Протопопов. – Я бы пошел в тех рамках, какие предназначались Думой, т.-е. до 1/10 ценза.
Смиттен. – Пересмотр содержания полиции – при вас эта инициатива возникла?
Протопопов. – Нет, ей уже пять лет.
Председатель. – Но все-таки пять лет лежавший проект вы провели в жизнь.
Протопопов. – По 87-й статье.
Председатель. – Теперь относительно причин.
Протопопов. – Потому что были забастовки.
Родичев. – Известны ли были вам обстоятельства увольнения А.А. Хвостова?
Протопопов. – Нет, неизвестны.
Родичев. – Вступая на министерский пост по приглашению Штюрмера, вы не озаботились узнать, за что уволен А.А. Хвостов?

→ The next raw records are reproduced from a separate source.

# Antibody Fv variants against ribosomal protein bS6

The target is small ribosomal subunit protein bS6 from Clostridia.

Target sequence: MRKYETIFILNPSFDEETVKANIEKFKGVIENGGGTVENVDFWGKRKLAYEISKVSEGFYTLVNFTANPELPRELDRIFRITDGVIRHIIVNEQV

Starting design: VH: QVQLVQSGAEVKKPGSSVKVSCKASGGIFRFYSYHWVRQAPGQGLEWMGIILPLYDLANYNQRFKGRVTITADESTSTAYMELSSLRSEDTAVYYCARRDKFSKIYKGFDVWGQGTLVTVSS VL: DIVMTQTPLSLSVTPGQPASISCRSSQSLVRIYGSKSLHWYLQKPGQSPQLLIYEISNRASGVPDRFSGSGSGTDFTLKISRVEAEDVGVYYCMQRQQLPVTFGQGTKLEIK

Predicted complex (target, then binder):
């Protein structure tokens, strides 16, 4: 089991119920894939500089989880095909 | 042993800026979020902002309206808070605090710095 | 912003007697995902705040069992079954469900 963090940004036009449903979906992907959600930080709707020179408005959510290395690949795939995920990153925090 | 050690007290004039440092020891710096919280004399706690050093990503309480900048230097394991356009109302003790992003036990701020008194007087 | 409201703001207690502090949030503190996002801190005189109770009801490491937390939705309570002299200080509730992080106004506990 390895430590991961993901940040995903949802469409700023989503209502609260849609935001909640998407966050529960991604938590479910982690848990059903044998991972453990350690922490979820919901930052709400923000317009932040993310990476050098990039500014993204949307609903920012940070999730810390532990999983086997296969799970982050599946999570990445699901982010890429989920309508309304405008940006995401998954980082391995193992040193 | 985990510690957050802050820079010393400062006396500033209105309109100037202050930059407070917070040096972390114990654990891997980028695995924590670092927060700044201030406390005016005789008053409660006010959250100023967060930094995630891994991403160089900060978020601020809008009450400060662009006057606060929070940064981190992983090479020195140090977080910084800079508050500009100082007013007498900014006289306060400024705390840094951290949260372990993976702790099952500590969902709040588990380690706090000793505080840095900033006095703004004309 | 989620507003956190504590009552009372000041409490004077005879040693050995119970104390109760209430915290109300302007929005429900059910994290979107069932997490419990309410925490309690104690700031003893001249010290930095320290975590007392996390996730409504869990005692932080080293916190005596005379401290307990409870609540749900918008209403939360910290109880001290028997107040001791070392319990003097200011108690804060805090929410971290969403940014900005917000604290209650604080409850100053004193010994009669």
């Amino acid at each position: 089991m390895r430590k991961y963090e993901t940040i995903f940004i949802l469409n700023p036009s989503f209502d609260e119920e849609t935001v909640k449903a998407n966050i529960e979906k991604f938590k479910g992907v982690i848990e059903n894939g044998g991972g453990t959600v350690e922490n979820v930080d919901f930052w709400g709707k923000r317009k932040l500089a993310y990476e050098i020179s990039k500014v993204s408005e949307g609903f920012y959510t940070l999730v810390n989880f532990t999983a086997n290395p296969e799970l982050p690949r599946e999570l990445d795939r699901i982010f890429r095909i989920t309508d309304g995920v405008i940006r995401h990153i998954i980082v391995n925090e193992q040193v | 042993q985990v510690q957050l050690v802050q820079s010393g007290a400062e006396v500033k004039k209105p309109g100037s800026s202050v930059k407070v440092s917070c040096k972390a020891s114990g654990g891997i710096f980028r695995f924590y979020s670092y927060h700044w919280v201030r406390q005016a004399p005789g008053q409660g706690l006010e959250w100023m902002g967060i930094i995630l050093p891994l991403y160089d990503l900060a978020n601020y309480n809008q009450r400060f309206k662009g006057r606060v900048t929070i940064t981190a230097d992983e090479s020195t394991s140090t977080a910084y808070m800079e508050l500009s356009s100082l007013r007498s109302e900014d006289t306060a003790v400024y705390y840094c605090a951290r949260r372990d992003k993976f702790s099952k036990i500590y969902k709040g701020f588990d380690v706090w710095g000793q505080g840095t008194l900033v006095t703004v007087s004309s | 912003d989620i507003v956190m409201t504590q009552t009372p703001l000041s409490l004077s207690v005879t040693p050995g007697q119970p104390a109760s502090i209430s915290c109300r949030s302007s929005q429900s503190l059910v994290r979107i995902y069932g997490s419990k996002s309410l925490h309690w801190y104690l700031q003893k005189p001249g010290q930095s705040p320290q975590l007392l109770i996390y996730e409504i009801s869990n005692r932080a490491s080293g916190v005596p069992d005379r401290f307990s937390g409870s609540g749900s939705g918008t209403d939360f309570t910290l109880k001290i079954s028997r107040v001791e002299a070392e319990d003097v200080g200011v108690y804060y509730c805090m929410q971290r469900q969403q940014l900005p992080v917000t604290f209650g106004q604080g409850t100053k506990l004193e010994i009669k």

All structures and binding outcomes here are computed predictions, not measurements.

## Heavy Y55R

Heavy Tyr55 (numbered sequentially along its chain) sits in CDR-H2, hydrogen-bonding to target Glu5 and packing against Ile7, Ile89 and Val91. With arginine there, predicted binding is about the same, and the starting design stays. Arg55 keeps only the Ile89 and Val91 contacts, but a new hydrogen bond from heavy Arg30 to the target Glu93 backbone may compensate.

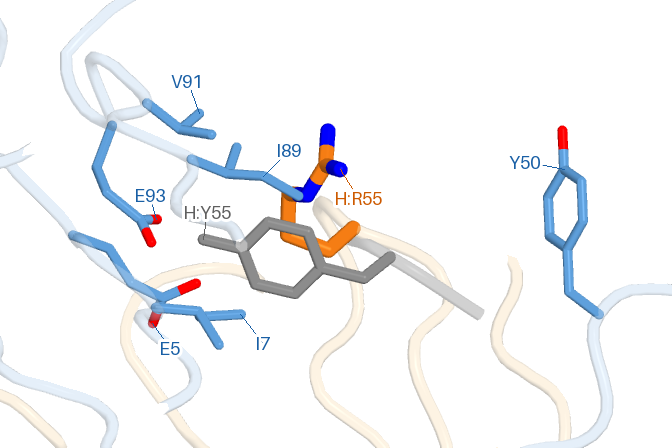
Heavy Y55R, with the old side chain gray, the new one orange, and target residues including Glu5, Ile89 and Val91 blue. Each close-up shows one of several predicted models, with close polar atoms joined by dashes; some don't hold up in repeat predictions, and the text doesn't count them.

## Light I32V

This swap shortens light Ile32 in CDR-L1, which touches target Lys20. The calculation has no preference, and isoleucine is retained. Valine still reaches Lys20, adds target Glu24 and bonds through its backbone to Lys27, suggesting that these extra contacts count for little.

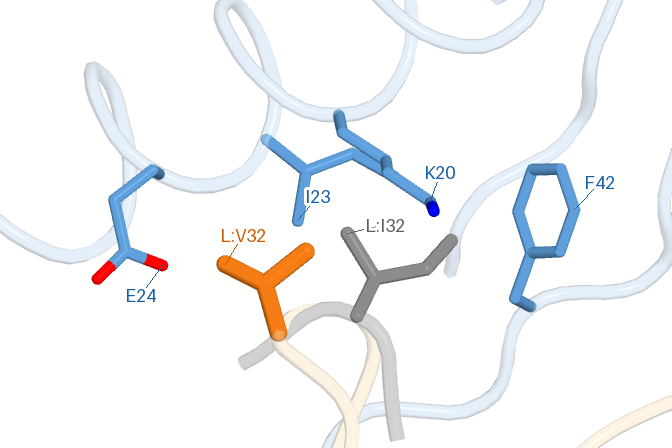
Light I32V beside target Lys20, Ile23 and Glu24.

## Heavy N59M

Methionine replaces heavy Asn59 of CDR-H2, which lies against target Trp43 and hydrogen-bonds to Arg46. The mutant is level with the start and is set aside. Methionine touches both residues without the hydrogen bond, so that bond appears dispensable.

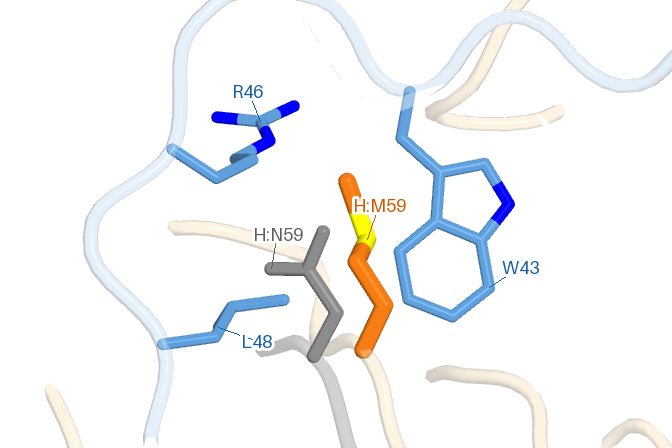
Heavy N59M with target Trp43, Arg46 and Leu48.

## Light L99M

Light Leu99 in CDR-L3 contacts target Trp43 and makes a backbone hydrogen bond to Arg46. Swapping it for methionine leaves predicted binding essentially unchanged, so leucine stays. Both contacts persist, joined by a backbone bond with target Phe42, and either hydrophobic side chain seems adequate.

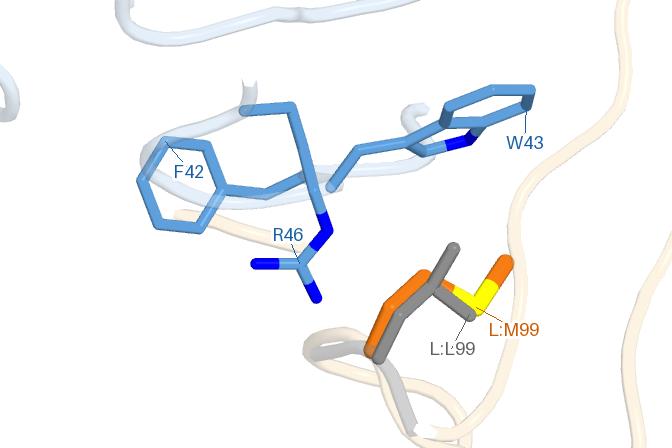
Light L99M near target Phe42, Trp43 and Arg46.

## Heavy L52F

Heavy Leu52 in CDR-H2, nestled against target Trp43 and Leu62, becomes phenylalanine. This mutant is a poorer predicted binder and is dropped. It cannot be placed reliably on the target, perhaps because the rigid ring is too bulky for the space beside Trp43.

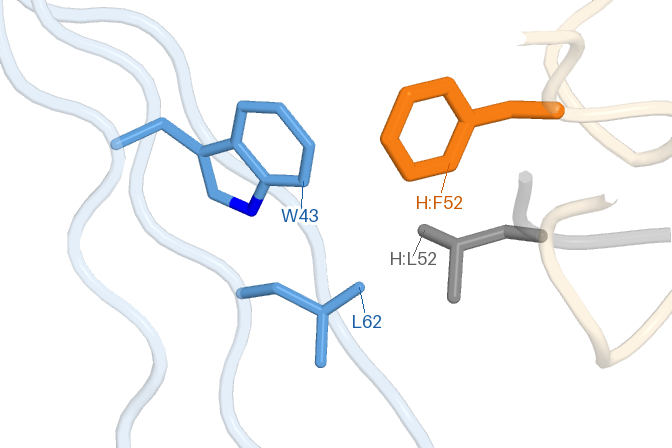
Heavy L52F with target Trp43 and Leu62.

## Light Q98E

Протопопов. – С Хвостовым я виделся несколько раз.
Родичев. – Считали вы Штюрмера честным человеком?
Протопопов. – Я его не знал.
Родичев. – Когда вы перестали считать Штюрмера честным человеком?
Протопопов. – Я не могу сказать, разрешите мне несколько уклониться от этого ответа.

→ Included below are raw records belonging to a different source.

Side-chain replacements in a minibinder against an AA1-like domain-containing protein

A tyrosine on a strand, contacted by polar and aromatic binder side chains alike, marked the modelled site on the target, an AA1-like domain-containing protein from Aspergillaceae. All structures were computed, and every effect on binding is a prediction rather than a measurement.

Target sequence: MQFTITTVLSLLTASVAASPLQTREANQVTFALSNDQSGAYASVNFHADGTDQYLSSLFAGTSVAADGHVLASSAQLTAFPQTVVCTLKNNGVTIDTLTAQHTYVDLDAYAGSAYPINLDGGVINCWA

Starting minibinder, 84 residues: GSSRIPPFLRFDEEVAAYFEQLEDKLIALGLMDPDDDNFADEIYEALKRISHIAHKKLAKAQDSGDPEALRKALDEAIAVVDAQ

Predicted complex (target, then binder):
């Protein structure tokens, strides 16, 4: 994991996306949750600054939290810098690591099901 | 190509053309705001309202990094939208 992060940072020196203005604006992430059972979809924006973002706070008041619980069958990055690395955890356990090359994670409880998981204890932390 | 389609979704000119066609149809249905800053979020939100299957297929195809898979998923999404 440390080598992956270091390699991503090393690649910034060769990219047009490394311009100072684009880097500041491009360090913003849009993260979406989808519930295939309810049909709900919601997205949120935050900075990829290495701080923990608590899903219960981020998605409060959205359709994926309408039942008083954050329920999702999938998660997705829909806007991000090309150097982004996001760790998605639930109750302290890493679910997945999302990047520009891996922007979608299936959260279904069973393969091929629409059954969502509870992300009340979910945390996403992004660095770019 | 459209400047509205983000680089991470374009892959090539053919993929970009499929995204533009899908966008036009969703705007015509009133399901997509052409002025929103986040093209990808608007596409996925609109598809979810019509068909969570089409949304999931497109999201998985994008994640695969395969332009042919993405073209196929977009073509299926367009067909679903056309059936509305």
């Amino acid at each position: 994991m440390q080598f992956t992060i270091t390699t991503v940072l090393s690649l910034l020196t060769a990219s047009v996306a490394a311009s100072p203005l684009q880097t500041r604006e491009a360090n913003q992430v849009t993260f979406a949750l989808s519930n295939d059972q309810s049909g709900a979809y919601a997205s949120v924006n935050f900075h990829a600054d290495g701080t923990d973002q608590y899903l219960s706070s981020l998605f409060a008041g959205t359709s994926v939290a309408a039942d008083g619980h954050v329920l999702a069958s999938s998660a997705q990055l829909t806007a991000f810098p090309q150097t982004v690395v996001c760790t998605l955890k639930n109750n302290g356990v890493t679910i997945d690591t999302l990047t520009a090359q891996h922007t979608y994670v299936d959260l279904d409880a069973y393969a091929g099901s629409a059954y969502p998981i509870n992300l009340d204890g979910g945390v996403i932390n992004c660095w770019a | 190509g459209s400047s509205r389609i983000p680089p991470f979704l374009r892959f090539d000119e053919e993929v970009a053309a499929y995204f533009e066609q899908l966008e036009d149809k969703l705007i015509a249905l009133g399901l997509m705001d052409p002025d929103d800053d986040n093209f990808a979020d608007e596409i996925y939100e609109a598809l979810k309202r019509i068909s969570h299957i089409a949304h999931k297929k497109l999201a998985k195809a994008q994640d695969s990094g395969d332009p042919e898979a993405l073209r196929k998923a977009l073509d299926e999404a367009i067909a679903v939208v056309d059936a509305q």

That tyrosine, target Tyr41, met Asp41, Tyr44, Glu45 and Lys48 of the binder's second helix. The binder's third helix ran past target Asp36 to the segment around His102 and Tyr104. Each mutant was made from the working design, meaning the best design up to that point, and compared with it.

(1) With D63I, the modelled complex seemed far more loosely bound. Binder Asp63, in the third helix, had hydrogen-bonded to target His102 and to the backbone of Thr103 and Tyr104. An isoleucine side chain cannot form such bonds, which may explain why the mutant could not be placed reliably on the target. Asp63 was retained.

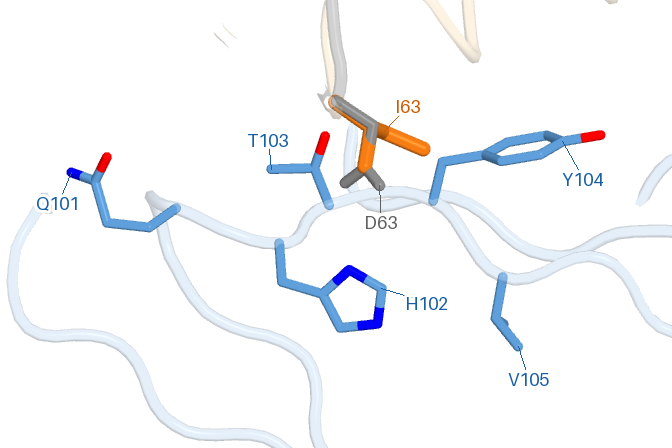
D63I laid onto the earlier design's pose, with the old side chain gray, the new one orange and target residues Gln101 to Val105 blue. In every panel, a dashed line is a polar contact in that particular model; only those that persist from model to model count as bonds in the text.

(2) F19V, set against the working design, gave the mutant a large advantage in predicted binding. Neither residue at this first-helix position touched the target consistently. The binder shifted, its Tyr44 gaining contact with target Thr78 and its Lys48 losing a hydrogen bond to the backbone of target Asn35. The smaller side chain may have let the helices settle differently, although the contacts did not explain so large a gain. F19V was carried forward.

Родичев. – Вы выразились так, что «потом» перестали считать.
Протопопов. – Я не берусь его судить, я фактов никаких не имею.

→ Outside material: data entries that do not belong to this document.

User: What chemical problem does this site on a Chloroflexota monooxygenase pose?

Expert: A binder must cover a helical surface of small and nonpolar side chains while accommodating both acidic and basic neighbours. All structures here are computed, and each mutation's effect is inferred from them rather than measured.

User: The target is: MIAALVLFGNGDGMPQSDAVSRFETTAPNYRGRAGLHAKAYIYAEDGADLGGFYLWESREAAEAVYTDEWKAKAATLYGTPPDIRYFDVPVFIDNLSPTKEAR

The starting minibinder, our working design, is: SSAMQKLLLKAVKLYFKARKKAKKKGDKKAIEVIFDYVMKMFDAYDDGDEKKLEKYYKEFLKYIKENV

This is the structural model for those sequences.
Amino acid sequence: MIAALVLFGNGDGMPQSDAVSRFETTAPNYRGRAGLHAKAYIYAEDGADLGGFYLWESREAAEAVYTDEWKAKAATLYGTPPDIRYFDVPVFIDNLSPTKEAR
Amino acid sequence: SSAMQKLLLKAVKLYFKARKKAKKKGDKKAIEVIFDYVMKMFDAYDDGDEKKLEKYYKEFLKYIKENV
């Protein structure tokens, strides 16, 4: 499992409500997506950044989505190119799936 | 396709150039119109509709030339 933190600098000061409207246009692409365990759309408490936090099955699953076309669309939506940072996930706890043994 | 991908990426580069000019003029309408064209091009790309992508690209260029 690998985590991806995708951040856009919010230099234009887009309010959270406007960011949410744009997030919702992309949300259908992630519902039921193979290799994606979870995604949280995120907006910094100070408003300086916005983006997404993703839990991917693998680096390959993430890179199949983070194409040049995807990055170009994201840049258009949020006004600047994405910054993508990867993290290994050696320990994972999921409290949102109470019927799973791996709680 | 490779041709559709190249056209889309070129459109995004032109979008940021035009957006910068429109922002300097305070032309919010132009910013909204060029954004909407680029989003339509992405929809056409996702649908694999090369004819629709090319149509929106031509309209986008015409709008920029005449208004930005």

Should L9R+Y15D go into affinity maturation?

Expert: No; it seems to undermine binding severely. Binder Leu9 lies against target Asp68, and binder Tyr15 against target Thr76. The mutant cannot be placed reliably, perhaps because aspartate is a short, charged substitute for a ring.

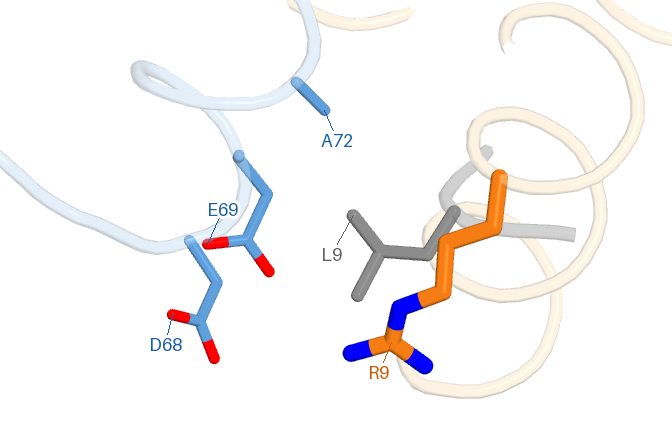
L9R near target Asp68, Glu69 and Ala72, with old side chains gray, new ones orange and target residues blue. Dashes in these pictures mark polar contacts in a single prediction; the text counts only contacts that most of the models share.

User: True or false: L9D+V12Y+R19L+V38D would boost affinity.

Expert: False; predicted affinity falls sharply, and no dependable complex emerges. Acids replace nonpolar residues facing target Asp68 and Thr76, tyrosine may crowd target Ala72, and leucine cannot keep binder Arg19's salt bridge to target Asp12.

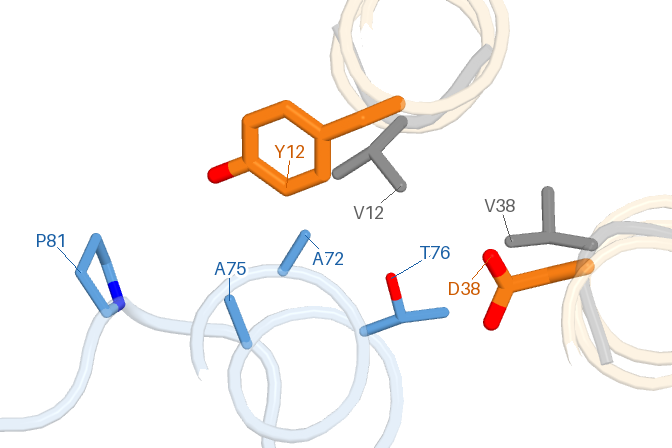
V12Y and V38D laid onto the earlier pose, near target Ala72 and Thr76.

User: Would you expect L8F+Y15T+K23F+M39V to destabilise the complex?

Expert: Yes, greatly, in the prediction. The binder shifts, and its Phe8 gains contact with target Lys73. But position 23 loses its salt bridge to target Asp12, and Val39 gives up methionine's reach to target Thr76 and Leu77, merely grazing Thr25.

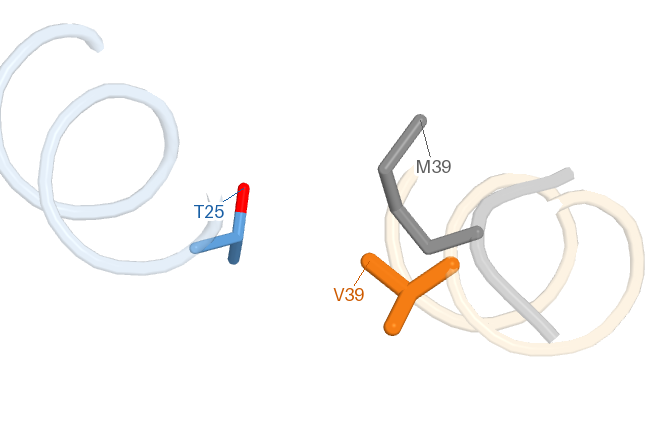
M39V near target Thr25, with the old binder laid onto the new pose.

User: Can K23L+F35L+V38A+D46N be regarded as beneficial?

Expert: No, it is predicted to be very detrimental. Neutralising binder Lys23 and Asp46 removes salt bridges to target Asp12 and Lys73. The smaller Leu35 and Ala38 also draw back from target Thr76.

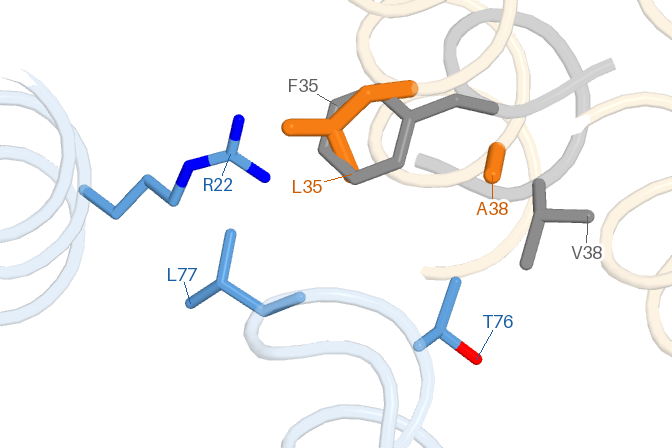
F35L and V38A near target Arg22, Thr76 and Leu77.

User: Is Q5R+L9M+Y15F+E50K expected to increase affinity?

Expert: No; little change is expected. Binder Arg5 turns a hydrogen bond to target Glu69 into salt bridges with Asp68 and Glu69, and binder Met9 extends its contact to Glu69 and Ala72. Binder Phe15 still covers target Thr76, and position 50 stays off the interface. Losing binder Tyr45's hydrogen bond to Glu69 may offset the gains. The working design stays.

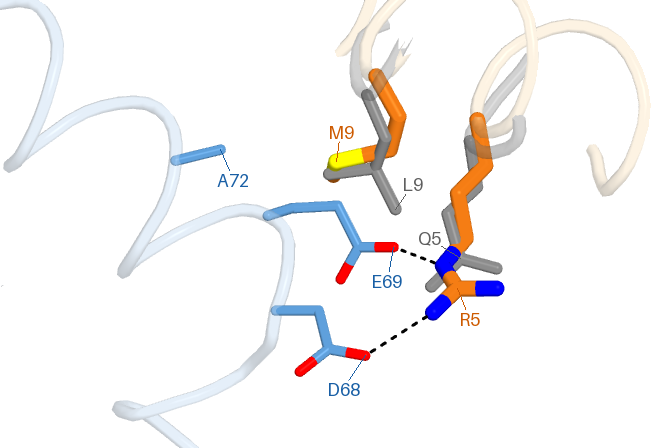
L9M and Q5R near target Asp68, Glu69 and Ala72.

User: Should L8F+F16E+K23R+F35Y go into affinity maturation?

Родичев. – Вы фактов никаких не знаете? А Манасевича-Мануйлова вы считали честным человеком?
Протопопов. – Определенным мерзавцем.
Родичев. – Вы знали о связи Манасевича-Мануйлова со Штюрмером?
Протопопов. – Определенно говорю – нет.
Родичев. – Позвольте спросить, когда вы узнали о связях Манасевича-Мануйлова со Штюрмером, вы не перестали считать Штюрмера честным человеком?
Протопопов. – Дело в том, что Штюрмер совершенно отрицает всякую связь.
Родичев. – Но ведь судебное разбирательство было и было прекращение дела Манасевича-Мануйлова. Вы знали об этом или нет?
Протопопов молчит, разводит руками.
Родичев. – Вы знали об уходе Макарова в отставку?
Протопопов. – Нет, я не знал; он ушел, когда я был болен.
Родичев. – А выздоровевши вы не узнали, что дело Манасевича-Мануйлова разбиралось. Вы узнали о нем? Вы и тут не перестали считать Штюрмера честным человеком?
Протопопов разводит руками.
Родичев. – Александра Федоровна и император тоже считали Штюрмера честным человеком?
Протопопов. – Они искренно считали, что это добрый старик.